[Opening Data shown section]

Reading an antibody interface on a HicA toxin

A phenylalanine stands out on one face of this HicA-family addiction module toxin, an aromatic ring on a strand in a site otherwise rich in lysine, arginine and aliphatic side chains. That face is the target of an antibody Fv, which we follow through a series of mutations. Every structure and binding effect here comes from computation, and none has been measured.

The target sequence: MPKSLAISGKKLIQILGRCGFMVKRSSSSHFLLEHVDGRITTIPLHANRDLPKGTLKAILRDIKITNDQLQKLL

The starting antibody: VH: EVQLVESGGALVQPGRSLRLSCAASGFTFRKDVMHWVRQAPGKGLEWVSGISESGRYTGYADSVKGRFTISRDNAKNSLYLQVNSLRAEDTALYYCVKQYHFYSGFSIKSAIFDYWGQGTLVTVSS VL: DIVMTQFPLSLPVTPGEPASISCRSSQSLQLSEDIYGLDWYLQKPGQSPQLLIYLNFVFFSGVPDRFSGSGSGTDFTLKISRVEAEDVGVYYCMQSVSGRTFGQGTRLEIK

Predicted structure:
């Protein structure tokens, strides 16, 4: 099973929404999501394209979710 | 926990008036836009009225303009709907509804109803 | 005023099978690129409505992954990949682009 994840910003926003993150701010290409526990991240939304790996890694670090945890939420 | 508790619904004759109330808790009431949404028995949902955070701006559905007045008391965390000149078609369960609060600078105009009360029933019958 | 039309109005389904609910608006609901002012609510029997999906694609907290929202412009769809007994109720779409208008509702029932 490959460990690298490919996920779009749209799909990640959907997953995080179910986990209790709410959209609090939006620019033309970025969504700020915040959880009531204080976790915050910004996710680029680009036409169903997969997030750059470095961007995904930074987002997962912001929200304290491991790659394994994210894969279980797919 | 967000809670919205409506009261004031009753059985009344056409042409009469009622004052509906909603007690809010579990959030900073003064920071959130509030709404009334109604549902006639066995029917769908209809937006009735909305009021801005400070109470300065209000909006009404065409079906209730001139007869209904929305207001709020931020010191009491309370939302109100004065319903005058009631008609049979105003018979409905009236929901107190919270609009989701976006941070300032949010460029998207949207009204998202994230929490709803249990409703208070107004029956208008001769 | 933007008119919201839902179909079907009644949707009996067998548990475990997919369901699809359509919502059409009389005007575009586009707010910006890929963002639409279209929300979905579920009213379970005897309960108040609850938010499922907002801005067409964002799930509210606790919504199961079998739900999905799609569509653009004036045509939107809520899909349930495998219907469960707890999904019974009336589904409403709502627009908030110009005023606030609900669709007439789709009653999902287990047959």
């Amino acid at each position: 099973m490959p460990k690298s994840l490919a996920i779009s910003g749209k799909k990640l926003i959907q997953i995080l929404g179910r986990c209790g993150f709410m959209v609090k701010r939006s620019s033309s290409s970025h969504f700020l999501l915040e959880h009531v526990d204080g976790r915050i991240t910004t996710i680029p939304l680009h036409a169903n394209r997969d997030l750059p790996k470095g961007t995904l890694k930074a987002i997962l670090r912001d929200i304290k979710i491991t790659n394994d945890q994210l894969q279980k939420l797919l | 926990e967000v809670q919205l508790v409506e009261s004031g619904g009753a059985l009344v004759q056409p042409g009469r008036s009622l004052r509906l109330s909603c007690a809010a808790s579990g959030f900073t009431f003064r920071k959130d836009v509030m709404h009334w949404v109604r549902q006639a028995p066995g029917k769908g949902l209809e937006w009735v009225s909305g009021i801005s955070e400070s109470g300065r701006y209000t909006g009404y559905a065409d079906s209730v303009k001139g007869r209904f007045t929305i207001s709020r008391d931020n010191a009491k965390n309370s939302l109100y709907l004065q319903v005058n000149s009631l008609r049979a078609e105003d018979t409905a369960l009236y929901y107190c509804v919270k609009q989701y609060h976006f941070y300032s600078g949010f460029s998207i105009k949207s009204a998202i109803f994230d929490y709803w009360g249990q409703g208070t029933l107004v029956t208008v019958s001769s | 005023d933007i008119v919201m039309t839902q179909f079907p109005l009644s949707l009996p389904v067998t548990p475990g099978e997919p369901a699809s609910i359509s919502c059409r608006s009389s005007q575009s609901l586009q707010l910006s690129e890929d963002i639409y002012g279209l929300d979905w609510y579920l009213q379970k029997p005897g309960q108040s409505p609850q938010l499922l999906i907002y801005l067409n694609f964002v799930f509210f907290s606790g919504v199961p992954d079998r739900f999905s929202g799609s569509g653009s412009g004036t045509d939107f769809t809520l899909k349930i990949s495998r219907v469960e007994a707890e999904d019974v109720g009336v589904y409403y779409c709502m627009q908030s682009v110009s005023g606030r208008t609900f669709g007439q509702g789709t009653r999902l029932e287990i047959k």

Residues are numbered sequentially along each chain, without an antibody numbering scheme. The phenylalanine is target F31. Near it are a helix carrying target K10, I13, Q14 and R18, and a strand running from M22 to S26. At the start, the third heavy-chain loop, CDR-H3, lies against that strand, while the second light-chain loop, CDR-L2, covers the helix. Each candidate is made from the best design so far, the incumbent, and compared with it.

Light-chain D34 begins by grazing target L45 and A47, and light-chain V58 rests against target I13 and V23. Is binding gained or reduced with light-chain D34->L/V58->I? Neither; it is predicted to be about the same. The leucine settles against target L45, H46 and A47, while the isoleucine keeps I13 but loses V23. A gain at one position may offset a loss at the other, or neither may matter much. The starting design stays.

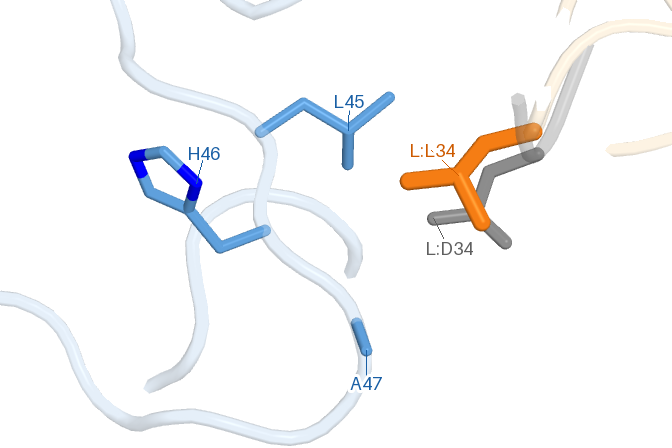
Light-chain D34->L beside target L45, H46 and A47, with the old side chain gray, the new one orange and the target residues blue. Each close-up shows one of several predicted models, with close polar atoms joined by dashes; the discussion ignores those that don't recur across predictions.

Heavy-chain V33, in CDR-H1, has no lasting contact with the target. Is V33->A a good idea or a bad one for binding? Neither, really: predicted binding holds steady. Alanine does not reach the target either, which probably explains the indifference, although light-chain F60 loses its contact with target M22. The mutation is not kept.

[Closing Data shown section]

### Work instructions
All lines from the beginning of the entries through the line marked "A phenylalanine stands" are to be output exactly; nothing else belongs in the answer.

### Output below
Reading an antibody interface on a HicA toxin

A phenylalanine stands out on one face of this HicA-family addiction module toxin, an aromatic ring on a strand in a site otherwise rich in lysine, arginine and aliphatic side chains. That face is the target of an antibody Fv, which we follow through a series of mutations. Every structure and binding effect here comes from computation, and none has been measured.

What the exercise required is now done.